◆ Exercise goal:
Copy each entry below verbatim. Skip the pictures.
*** Given records Section Begins ***
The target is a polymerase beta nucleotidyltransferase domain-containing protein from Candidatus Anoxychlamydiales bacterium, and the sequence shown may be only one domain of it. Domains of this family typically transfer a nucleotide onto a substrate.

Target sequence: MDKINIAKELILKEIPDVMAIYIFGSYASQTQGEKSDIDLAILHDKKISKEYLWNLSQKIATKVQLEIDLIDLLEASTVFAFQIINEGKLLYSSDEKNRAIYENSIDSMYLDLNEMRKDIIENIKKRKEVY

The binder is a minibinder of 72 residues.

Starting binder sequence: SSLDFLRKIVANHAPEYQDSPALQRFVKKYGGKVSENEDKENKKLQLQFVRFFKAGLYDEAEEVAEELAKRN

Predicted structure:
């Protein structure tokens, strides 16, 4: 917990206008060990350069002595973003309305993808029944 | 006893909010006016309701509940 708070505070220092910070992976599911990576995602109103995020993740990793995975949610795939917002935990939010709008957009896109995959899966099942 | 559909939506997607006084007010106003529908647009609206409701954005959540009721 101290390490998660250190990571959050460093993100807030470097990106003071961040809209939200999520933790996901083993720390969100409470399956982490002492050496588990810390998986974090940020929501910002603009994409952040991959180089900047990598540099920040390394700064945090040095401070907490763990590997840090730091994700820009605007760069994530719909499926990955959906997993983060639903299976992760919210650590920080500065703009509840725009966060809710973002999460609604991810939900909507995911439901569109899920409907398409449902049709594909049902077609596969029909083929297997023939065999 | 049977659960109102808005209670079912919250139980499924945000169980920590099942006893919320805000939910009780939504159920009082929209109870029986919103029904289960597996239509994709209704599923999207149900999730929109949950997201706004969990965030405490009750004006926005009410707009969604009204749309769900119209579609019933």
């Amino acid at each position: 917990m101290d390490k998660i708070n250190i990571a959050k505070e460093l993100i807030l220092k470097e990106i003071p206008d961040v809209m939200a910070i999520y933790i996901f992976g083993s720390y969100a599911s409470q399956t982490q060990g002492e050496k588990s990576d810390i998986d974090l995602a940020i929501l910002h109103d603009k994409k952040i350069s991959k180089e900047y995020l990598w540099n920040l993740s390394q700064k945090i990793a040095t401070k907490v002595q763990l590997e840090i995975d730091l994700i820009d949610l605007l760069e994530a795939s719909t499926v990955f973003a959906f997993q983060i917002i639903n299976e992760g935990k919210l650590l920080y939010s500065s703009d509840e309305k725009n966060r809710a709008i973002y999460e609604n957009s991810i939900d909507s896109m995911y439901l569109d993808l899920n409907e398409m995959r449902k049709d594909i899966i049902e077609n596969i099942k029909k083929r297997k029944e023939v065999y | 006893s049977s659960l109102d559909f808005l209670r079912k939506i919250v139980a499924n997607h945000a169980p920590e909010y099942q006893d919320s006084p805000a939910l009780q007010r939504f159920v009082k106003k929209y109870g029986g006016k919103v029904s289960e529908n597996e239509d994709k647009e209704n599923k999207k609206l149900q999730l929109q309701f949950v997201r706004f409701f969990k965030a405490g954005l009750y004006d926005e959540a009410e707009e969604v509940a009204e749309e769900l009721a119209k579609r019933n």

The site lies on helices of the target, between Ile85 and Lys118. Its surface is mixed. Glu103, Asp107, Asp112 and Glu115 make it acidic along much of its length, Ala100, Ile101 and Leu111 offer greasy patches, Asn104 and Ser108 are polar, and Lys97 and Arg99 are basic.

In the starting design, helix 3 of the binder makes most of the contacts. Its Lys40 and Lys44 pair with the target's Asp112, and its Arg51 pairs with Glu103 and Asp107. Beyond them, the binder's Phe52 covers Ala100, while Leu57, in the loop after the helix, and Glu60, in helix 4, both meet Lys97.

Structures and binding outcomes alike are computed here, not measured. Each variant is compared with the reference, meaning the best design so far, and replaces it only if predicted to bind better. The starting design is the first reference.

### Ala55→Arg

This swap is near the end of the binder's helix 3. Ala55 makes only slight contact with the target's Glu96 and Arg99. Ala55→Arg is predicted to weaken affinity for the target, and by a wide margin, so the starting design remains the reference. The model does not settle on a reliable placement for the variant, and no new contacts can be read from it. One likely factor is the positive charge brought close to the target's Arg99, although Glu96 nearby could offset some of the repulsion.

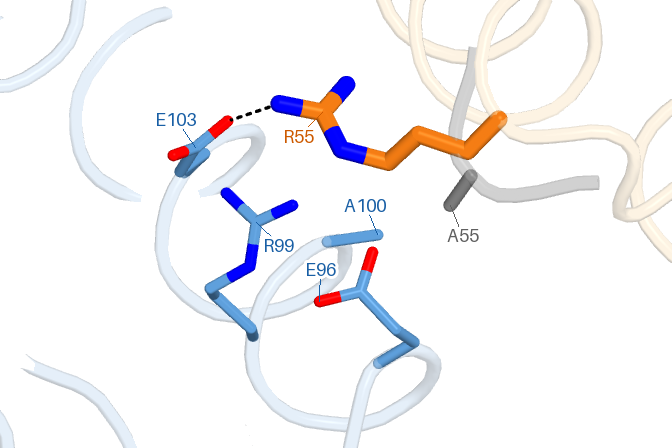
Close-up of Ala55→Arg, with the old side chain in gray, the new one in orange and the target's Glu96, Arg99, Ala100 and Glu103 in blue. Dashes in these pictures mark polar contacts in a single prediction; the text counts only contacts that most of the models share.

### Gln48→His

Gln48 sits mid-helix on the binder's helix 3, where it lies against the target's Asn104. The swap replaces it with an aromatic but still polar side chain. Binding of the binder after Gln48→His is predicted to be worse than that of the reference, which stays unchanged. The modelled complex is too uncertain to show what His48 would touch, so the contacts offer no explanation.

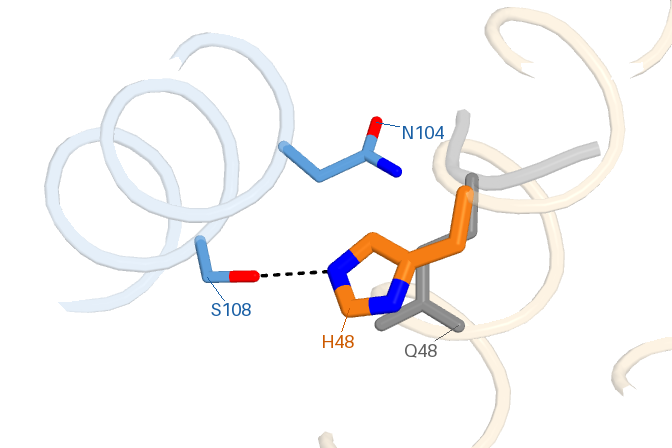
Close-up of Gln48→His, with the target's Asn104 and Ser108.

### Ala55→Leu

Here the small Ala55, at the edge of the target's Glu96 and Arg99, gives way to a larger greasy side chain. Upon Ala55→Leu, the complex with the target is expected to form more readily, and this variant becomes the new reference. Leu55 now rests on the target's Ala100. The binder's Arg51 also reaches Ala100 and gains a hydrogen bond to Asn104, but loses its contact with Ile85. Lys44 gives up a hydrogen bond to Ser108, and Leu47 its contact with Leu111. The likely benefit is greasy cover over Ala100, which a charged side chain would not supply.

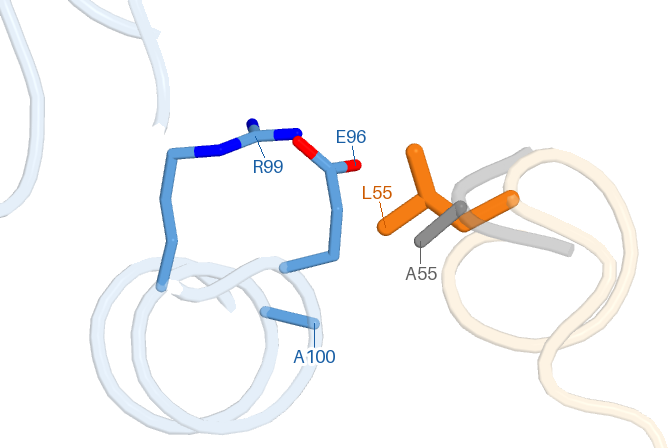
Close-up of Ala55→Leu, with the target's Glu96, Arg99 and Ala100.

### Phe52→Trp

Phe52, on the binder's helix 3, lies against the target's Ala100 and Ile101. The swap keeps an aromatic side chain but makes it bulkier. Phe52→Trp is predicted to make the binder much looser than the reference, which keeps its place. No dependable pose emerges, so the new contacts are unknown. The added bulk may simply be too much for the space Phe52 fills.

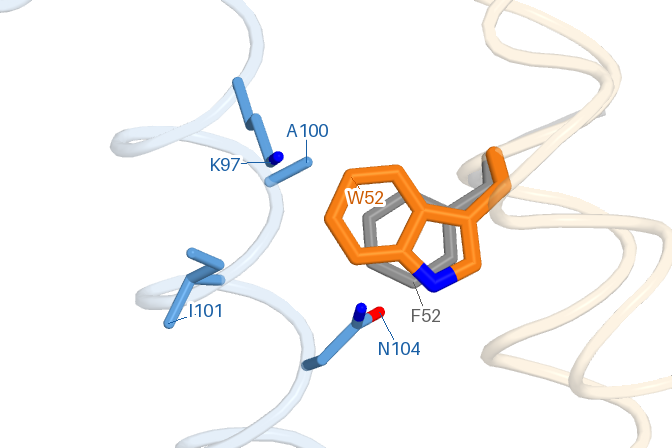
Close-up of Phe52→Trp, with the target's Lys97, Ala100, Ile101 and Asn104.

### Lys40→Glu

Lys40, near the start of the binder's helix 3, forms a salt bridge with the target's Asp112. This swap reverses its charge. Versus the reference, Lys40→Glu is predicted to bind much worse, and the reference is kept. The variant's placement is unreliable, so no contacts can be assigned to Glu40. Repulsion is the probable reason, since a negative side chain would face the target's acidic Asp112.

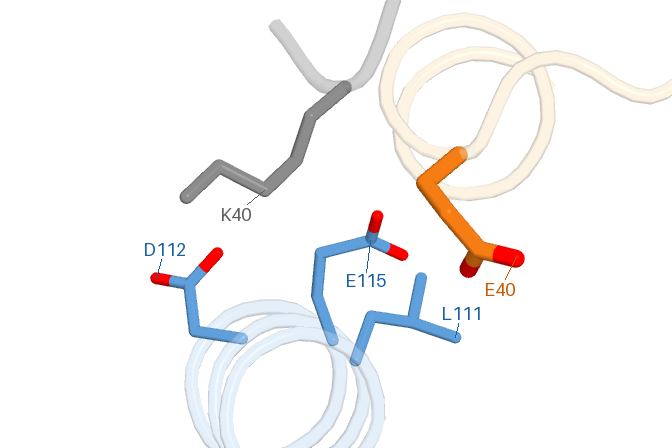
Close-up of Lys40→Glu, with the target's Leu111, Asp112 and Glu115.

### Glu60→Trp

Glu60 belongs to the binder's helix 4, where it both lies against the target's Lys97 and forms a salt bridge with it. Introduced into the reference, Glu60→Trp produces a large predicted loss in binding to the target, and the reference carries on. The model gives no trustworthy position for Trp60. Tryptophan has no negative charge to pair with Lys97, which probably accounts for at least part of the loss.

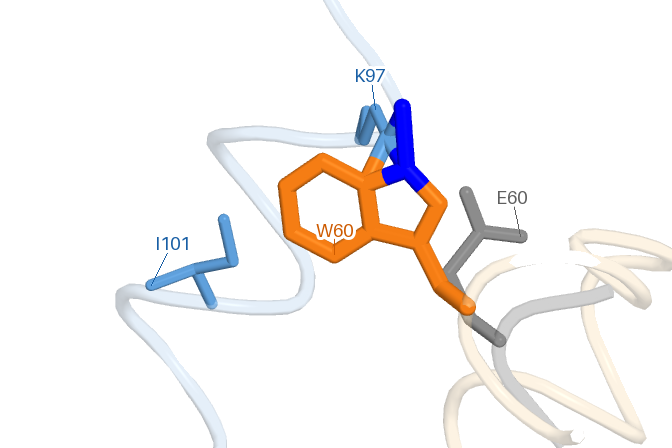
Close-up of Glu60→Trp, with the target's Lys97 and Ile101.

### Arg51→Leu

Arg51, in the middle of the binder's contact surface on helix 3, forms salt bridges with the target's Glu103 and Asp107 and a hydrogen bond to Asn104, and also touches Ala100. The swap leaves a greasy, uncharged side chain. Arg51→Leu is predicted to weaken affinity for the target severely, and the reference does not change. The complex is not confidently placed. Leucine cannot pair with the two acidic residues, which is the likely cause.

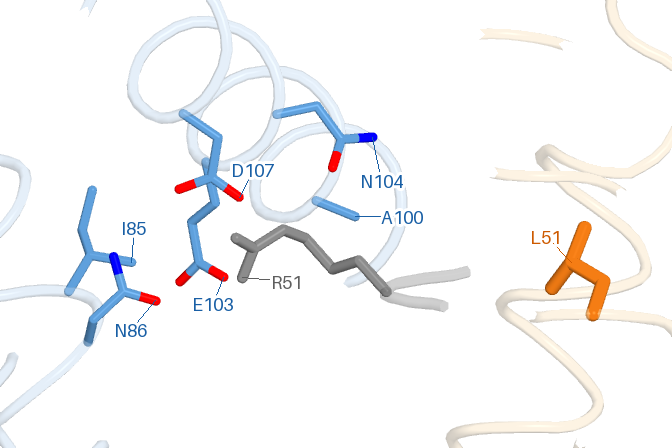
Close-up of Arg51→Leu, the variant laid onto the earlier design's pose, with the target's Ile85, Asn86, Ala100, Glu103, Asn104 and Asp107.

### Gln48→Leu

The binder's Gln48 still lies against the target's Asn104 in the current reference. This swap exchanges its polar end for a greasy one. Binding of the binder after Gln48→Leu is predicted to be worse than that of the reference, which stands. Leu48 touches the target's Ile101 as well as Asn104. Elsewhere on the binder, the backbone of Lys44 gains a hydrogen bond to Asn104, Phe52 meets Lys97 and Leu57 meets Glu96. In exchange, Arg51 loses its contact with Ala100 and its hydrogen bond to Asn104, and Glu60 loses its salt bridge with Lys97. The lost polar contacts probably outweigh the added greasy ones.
*** Given records Section Ends ***
◆ Solution to this problem:
The target is a polymerase beta nucleotidyltransferase domain-containing protein from Candidatus Anoxychlamydiales bacterium, and the sequence shown may be only one domain of it. Domains of this family typically transfer a nucleotide onto a substrate.

Target sequence: MDKINIAKELILKEIPDVMAIYIFGSYASQTQGEKSDIDLAILHDKKISKEYLWNLSQKIATKVQLEIDLIDLLEASTVFAFQIINEGKLLYSSDEKNRAIYENSIDSMYLDLNEMRKDIIENIKKRKEVY

The binder is a minibinder of 72 residues.

Starting binder sequence: SSLDFLRKIVANHAPEYQDSPALQRFVKKYGGKVSENEDKENKKLQLQFVRFFKAGLYDEAEEVAEELAKRN

Predicted structure:
């Protein structure tokens, strides 16, 4: 917990206008060990350069002595973003309305993808029944 | 006893909010006016309701509940 708070505070220092910070992976599911990576995602109103995020993740990793995975949610795939917002935990939010709008957009896109995959899966099942 | 559909939506997607006084007010106003529908647009609206409701954005959540009721 101290390490998660250190990571959050460093993100807030470097990106003071961040809209939200999520933790996901083993720390969100409470399956982490002492050496588990810390998986974090940020929501910002603009994409952040991959180089900047990598540099920040390394700064945090040095401070907490763990590997840090730091994700820009605007760069994530719909499926990955959906997993983060639903299976992760919210650590920080500065703009509840725009966060809710973002999460609604991810939900909507995911439901569109899920409907398409449902049709594909049902077609596969029909083929297997023939065999 | 049977659960109102808005209670079912919250139980499924945000169980920590099942006893919320805000939910009780939504159920009082929209109870029986919103029904289960597996239509994709209704599923999207149900999730929109949950997201706004969990965030405490009750004006926005009410707009969604009204749309769900119209579609019933």
């Amino acid at each position: 917990m101290d390490k998660i708070n250190i990571a959050k505070e460093l993100i807030l220092k470097e990106i003071p206008d961040v809209m939200a910070i999520y933790i996901f992976g083993s720390y969100a599911s409470q399956t982490q060990g002492e050496k588990s990576d810390i998986d974090l995602a940020i929501l910002h109103d603009k994409k952040i350069s991959k180089e900047y995020l990598w540099n920040l993740s390394q700064k945090i990793a040095t401070k907490v002595q763990l590997e840090i995975d730091l994700i820009d949610l605007l760069e994530a795939s719909t499926v990955f973003a959906f997993q983060i917002i639903n299976e992760g935990k919210l650590l920080y939010s500065s703009d509840e309305k725009n966060r809710a709008i973002y999460e609604n957009s991810i939900d909507s896109m995911y439901l569109d993808l899920n409907e398409m995959r449902k049709d594909i899966i049902e077609n596969i099942k029909k083929r297997k029944e023939v065999y | 006893s049977s659960l109102d559909f808005l209670r079912k939506i919250v139980a499924n997607h945000a169980p920590e909010y099942q006893d919320s006084p805000a939910l009780q007010r939504f159920v009082k106003k929209y109870g029986g006016k919103v029904s289960e529908n597996e239509d994709k647009e209704n599923k999207k609206l149900q999730l929109q309701f949950v997201r706004f409701f969990k965030a405490g954005l009750y004006d926005e959540a009410e707009e969604v509940a009204e749309e769900l009721a119209k579609r019933n």

The site lies on helices of the target, between Ile85 and Lys118. Its surface is mixed. Glu103, Asp107, Asp112 and Glu115 make it acidic along much of its length, Ala100, Ile101 and Leu111 offer greasy patches, Asn104 and Ser108 are polar, and Lys97 and Arg99 are basic.

In the starting design, helix 3 of the binder makes most of the contacts. Its Lys40 and Lys44 pair with the target's Asp112, and its Arg51 pairs with Glu103 and Asp107. Beyond them, the binder's Phe52 covers Ala100, while Leu57, in the loop after the helix, and Glu60, in helix 4, both meet Lys97.

Structures and binding outcomes alike are computed here, not measured. Each variant is compared with the reference, meaning the best design so far, and replaces it only if predicted to bind better. The starting design is the first reference.

### Ala55→Arg

This swap is near the end of the binder's helix 3. Ala55 makes only slight contact with the target's Glu96 and Arg99. Ala55→Arg is predicted to weaken affinity for the target, and by a wide margin, so the starting design remains the reference. The model does not settle on a reliable placement for the variant, and no new contacts can be read from it. One likely factor is the positive charge brought close to the target's Arg99, although Glu96 nearby could offset some of the repulsion.

Close-up of Ala55→Arg, with the old side chain in gray, the new one in orange and the target's Glu96, Arg99, Ala100 and Glu103 in blue. Dashes in these pictures mark polar contacts in a single prediction; the text counts only contacts that most of the models share.

### Gln48→His

Gln48 sits mid-helix on the binder's helix 3, where it lies against the target's Asn104. The swap replaces it with an aromatic but still polar side chain. Binding of the binder after Gln48→His is predicted to be worse than that of the reference, which stays unchanged. The modelled complex is too uncertain to show what His48 would touch, so the contacts offer no explanation.

Close-up of Gln48→His, with the target's Asn104 and Ser108.

### Ala55→Leu

Here the small Ala55, at the edge of the target's Glu96 and Arg99, gives way to a larger greasy side chain. Upon Ala55→Leu, the complex with the target is expected to form more readily, and this variant becomes the new reference. Leu55 now rests on the target's Ala100. The binder's Arg51 also reaches Ala100 and gains a hydrogen bond to Asn104, but loses its contact with Ile85. Lys44 gives up a hydrogen bond to Ser108, and Leu47 its contact with Leu111. The likely benefit is greasy cover over Ala100, which a charged side chain would not supply.

Close-up of Ala55→Leu, with the target's Glu96, Arg99 and Ala100.

### Phe52→Trp

Phe52, on the binder's helix 3, lies against the target's Ala100 and Ile101. The swap keeps an aromatic side chain but makes it bulkier. Phe52→Trp is predicted to make the binder much looser than the reference, which keeps its place. No dependable pose emerges, so the new contacts are unknown. The added bulk may simply be too much for the space Phe52 fills.

Close-up of Phe52→Trp, with the target's Lys97, Ala100, Ile101 and Asn104.

### Lys40→Glu

Lys40, near the start of the binder's helix 3, forms a salt bridge with the target's Asp112. This swap reverses its charge. Versus the reference, Lys40→Glu is predicted to bind much worse, and the reference is kept. The variant's placement is unreliable, so no contacts can be assigned to Glu40. Repulsion is the probable reason, since a negative side chain would face the target's acidic Asp112.

Close-up of Lys40→Glu, with the target's Leu111, Asp112 and Glu115.

### Glu60→Trp

Glu60 belongs to the binder's helix 4, where it both lies against the target's Lys97 and forms a salt bridge with it. Introduced into the reference, Glu60→Trp produces a large predicted loss in binding to the target, and the reference carries on. The model gives no trustworthy position for Trp60. Tryptophan has no negative charge to pair with Lys97, which probably accounts for at least part of the loss.

Close-up of Glu60→Trp, with the target's Lys97 and Ile101.

### Arg51→Leu

Arg51, in the middle of the binder's contact surface on helix 3, forms salt bridges with the target's Glu103 and Asp107 and a hydrogen bond to Asn104, and also touches Ala100. The swap leaves a greasy, uncharged side chain. Arg51→Leu is predicted to weaken affinity for the target severely, and the reference does not change. The complex is not confidently placed. Leucine cannot pair with the two acidic residues, which is the likely cause.

Close-up of Arg51→Leu, the variant laid onto the earlier design's pose, with the target's Ile85, Asn86, Ala100, Glu103, Asn104 and Asp107.

### Gln48→Leu

The binder's Gln48 still lies against the target's Asn104 in the current reference. This swap exchanges its polar end for a greasy one. Binding of the binder after Gln48→Leu is predicted to be worse than that of the reference, which stands. Leu48 touches the target's Ile101 as well as Asn104. Elsewhere on the binder, the backbone of Lys44 gains a hydrogen bond to Asn104, Phe52 meets Lys97 and Leu57 meets Glu96. In exchange, Arg51 loses its contact with Ala100 and its hydrogen bond to Asn104, and Glu60 loses its salt bridge with Lys97. The lost polar contacts probably outweigh the added greasy ones.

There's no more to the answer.